Brief
From the records that follow, copy every line in which "Round" appears.

Stored items from a collection
────────────────────
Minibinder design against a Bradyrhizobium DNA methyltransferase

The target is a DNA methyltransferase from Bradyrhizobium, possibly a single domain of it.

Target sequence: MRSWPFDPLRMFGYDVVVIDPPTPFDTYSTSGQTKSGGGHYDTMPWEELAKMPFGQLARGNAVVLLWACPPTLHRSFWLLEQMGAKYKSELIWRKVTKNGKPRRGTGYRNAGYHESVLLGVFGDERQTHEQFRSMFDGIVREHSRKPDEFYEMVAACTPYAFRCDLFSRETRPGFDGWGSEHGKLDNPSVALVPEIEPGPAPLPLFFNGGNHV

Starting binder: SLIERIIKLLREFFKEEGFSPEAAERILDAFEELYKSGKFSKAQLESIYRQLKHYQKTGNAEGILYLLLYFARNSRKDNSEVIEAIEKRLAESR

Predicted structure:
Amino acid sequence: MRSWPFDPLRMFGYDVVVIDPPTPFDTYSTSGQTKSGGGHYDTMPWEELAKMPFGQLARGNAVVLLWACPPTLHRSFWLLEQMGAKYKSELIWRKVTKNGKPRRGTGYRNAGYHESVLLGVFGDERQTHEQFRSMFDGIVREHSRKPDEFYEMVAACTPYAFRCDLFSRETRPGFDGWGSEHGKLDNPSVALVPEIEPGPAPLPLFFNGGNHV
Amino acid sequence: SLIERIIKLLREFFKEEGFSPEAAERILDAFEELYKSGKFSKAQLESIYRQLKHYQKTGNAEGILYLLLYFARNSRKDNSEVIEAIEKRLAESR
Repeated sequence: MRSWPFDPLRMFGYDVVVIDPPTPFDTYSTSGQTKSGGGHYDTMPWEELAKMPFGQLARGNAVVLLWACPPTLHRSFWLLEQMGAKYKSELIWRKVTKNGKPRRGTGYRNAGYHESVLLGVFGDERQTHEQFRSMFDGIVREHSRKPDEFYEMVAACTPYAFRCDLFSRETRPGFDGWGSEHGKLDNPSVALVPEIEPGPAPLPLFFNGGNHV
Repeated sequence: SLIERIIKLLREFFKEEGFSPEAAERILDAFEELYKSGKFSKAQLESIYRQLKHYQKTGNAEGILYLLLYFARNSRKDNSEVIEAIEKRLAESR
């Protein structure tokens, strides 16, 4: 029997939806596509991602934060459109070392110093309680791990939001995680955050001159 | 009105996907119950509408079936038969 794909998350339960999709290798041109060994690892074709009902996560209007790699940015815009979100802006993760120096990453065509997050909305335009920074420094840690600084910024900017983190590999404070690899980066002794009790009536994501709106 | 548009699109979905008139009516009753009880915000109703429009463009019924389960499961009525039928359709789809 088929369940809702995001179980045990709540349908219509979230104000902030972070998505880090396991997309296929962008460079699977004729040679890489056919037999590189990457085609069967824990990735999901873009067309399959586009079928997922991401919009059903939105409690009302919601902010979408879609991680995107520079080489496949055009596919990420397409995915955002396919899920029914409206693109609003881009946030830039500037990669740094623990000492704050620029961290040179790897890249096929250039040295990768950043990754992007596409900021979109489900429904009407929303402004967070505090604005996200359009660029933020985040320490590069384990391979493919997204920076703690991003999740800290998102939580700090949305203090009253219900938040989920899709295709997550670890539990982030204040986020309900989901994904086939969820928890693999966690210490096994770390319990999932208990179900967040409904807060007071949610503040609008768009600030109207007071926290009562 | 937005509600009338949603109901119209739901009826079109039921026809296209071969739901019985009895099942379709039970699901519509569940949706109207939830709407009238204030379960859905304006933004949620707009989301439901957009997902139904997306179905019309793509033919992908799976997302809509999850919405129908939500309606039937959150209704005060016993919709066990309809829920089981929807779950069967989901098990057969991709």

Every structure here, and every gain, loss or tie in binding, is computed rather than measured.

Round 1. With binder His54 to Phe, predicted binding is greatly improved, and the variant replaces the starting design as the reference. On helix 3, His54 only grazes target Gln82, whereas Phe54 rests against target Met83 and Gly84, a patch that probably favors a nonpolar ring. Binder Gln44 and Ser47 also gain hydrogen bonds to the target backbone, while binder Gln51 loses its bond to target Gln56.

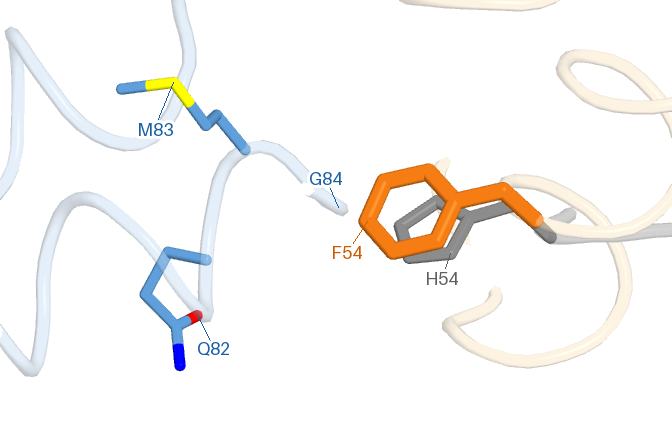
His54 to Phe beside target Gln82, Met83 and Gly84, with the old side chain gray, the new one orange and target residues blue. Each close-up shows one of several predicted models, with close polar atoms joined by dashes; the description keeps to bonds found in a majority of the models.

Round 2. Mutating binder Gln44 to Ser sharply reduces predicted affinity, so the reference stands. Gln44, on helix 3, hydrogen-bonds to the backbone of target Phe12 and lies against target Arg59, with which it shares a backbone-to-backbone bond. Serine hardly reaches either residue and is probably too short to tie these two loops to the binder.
────────────────────
Reply
Round 1. With binder His54 to Phe, predicted binding is greatly improved, and the variant replaces the starting design as the reference. On helix 3, His54 only grazes target Gln82, whereas Phe54 rests against target Met83 and Gly84, a patch that probably favors a nonpolar ring. Binder Gln44 and Ser47 also gain hydrogen bonds to the target backbone, while binder Gln51 loses its bond to target Gln56.
Round 2. Mutating binder Gln44 to Ser sharply reduces predicted affinity, so the reference stands. Gln44, on helix 3, hydrogen-bonds to the backbone of target Phe12 and lies against target Arg59, with which it shares a backbone-to-backbone bond. Serine hardly reaches either residue and is probably too short to tie these two loops to the binder.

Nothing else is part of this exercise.